Screenshot 2026-01-08 at 19.13.36.pngINNER REDUCER SURFACEScreenshot 2026-01-08 at 19.13.29.pngOUTER REDUCER SURFACEScreenshot 2026-01-08 at 19.13.23.png

Rick Veregin avatar

Hi Marco,

This looks really dirty to me, everything needs a very careful cleaning I would say. But as well that scratch could very well be one culprit. I had a small scratch toward the edge of a filter once and all the bright stars in one part of a quadrant of my image had a little spike like you are seeing in your images. Where you see the spike in the image depends on where the scratch is. It is surprising how even a very tiny scratch can cause this, I certainly was surprised.
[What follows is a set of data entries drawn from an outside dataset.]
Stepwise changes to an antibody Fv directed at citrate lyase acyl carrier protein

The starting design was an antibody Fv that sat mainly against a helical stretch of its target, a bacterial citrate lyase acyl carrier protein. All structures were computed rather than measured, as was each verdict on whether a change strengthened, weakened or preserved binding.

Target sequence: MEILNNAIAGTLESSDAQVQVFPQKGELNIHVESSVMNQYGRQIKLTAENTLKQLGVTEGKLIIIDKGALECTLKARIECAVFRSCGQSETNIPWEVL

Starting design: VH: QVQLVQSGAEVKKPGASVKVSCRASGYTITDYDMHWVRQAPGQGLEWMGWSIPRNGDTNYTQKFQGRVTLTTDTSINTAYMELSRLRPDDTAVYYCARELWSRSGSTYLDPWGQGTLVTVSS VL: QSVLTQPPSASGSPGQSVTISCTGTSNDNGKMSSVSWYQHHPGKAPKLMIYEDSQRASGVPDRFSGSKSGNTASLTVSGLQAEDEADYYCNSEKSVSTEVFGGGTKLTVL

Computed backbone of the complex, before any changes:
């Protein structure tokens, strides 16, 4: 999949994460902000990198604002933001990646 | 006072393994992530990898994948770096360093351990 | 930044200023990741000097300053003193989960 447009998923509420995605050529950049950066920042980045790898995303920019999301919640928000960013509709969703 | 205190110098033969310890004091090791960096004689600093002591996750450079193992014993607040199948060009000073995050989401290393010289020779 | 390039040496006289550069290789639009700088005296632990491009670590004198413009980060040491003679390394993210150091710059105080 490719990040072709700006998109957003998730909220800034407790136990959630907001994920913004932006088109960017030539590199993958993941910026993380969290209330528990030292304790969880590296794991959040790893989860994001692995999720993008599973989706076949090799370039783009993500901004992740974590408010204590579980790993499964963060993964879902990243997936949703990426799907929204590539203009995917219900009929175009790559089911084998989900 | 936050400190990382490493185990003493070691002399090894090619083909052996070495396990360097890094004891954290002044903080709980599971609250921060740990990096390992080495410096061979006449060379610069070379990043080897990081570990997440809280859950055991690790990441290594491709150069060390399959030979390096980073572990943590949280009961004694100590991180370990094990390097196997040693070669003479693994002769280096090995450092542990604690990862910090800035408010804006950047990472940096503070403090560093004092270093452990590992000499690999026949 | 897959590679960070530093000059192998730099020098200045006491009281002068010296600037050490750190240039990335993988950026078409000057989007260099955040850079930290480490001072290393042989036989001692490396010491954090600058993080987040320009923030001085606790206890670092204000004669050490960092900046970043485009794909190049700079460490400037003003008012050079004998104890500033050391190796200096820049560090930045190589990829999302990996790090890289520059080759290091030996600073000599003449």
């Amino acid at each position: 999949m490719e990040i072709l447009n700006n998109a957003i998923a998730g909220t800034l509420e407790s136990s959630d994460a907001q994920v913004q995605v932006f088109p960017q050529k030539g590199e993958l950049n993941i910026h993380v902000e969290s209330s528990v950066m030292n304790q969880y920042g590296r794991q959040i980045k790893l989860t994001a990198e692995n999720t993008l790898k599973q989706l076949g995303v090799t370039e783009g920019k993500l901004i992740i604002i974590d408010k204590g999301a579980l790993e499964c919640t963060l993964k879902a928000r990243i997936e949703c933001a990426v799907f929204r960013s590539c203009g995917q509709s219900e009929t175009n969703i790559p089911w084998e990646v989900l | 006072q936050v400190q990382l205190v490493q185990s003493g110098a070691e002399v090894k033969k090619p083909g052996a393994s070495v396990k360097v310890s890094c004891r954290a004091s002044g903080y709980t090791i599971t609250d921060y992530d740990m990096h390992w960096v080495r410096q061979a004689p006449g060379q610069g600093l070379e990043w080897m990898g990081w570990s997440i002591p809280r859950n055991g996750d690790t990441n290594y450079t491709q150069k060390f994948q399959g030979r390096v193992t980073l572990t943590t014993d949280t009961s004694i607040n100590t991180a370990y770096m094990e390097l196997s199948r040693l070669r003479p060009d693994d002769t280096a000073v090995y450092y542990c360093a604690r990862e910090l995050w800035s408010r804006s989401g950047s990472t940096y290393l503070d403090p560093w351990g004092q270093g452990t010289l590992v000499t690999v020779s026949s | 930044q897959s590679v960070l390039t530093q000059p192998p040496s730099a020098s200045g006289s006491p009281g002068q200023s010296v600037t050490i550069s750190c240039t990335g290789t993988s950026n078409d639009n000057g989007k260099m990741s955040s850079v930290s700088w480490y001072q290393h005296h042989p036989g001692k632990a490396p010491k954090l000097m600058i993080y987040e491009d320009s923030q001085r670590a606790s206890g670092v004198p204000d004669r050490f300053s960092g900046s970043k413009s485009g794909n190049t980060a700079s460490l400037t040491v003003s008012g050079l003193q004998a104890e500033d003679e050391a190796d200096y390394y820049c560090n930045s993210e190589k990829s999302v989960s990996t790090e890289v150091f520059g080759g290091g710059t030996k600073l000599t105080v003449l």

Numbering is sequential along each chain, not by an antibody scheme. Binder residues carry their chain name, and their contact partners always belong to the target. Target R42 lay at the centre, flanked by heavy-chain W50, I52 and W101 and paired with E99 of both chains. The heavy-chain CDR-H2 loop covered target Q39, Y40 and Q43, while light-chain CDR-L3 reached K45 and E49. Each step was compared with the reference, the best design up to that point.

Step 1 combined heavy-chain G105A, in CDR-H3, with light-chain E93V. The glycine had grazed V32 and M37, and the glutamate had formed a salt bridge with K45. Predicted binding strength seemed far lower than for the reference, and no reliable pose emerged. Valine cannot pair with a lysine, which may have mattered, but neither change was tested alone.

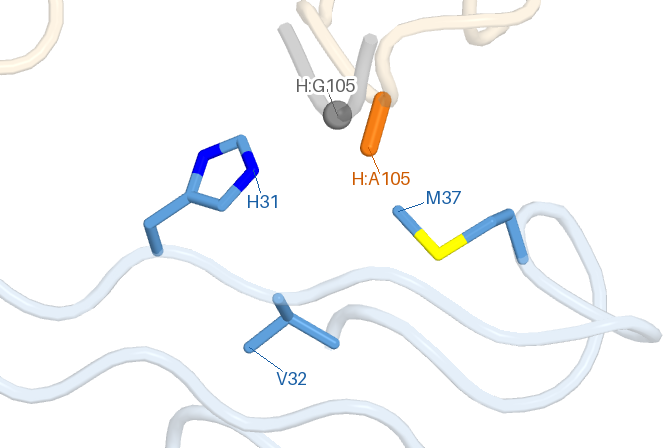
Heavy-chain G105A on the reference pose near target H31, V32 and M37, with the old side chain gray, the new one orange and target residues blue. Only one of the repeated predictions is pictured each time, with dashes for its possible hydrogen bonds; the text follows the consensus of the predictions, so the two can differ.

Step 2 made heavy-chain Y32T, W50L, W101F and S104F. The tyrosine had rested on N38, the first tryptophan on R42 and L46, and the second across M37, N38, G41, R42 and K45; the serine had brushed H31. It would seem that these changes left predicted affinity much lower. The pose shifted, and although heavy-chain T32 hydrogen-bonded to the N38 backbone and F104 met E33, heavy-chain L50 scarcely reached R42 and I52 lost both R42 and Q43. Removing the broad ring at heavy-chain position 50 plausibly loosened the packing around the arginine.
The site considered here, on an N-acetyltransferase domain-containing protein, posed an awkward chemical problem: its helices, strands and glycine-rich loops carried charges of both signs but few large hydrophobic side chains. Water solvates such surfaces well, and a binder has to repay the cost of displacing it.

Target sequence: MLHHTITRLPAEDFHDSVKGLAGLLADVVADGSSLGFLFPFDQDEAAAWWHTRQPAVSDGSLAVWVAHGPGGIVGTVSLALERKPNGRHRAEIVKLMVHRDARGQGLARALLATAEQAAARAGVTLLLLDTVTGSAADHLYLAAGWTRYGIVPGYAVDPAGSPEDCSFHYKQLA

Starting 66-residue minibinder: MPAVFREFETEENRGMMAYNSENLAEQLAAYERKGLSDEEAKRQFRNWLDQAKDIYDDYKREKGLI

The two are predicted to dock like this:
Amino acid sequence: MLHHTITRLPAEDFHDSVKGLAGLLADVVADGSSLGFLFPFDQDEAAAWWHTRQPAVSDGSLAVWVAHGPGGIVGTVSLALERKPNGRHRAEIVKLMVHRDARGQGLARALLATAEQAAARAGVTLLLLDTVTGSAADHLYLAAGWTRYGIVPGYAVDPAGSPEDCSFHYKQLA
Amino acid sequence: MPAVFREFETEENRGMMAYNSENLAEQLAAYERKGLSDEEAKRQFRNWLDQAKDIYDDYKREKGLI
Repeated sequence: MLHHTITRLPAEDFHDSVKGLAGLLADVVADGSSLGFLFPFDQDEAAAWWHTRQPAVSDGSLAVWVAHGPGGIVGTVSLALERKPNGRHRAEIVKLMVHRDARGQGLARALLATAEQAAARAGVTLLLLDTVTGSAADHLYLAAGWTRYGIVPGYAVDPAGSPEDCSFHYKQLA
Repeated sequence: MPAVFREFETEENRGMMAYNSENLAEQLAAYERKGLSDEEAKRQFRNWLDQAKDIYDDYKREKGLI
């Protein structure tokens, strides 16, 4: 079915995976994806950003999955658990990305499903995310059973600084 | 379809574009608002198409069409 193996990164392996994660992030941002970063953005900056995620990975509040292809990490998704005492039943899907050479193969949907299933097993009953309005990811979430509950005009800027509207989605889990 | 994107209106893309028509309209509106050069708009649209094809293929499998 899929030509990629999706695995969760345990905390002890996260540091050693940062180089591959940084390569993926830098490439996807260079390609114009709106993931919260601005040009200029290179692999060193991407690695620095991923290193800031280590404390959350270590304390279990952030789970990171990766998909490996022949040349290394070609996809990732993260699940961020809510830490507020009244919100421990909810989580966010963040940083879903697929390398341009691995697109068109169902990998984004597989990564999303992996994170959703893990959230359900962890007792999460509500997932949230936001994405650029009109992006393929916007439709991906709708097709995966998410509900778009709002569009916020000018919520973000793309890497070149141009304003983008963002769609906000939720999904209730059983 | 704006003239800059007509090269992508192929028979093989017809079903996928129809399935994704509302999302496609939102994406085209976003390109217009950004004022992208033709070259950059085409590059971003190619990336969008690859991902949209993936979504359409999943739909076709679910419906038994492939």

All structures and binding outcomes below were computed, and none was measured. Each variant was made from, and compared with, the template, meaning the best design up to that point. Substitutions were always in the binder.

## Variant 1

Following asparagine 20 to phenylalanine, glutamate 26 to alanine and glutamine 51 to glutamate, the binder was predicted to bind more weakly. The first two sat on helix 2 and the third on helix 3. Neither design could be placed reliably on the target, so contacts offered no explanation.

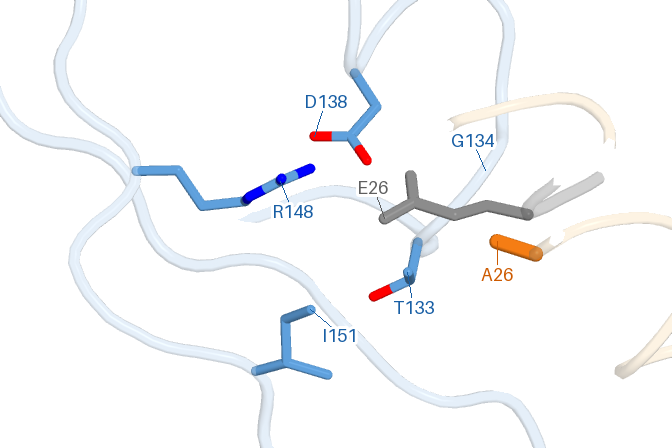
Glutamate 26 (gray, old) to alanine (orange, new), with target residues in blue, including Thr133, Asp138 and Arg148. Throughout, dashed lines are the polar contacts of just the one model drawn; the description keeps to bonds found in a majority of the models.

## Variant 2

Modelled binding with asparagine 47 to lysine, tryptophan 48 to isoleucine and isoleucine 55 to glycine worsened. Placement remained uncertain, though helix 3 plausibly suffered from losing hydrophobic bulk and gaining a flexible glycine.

The ZWO 2600 MC Pro has a protect window IR/UV/filter so presuming that scratch is on the protect window, you can buy the replacement from ZWO and change the window yourself. This camera (same model I have) uses the D60 UV IR-CUT protect window—you can find it on the ZWO site and on most astro equipment sites.

Rick

Helpful Supportive
andrea tasselli avatar
Simple test: Rotate the camera by 90 degrees and see whether the spikes follow the camera (use a dense star field for this test)
Well Written Insightful Concise
AlexFilothodoros avatar

I see the same with my Askar PHQ. It can happen randomly in my case.
For now, I have changed the adapters to the camera, hoping that it’s internal reflection. BTW, I see it with narrowband filters.

John Hayes avatar

That looks pretty dirty to me. My suggestion is to first carefully clean up those surfaces and then try it again. Dust and debris could certainly be the source of the problem. Andrea’s suggestion to rotate the camera is a good one as well. I suspect that if you clean those surfaces, the problem will go away.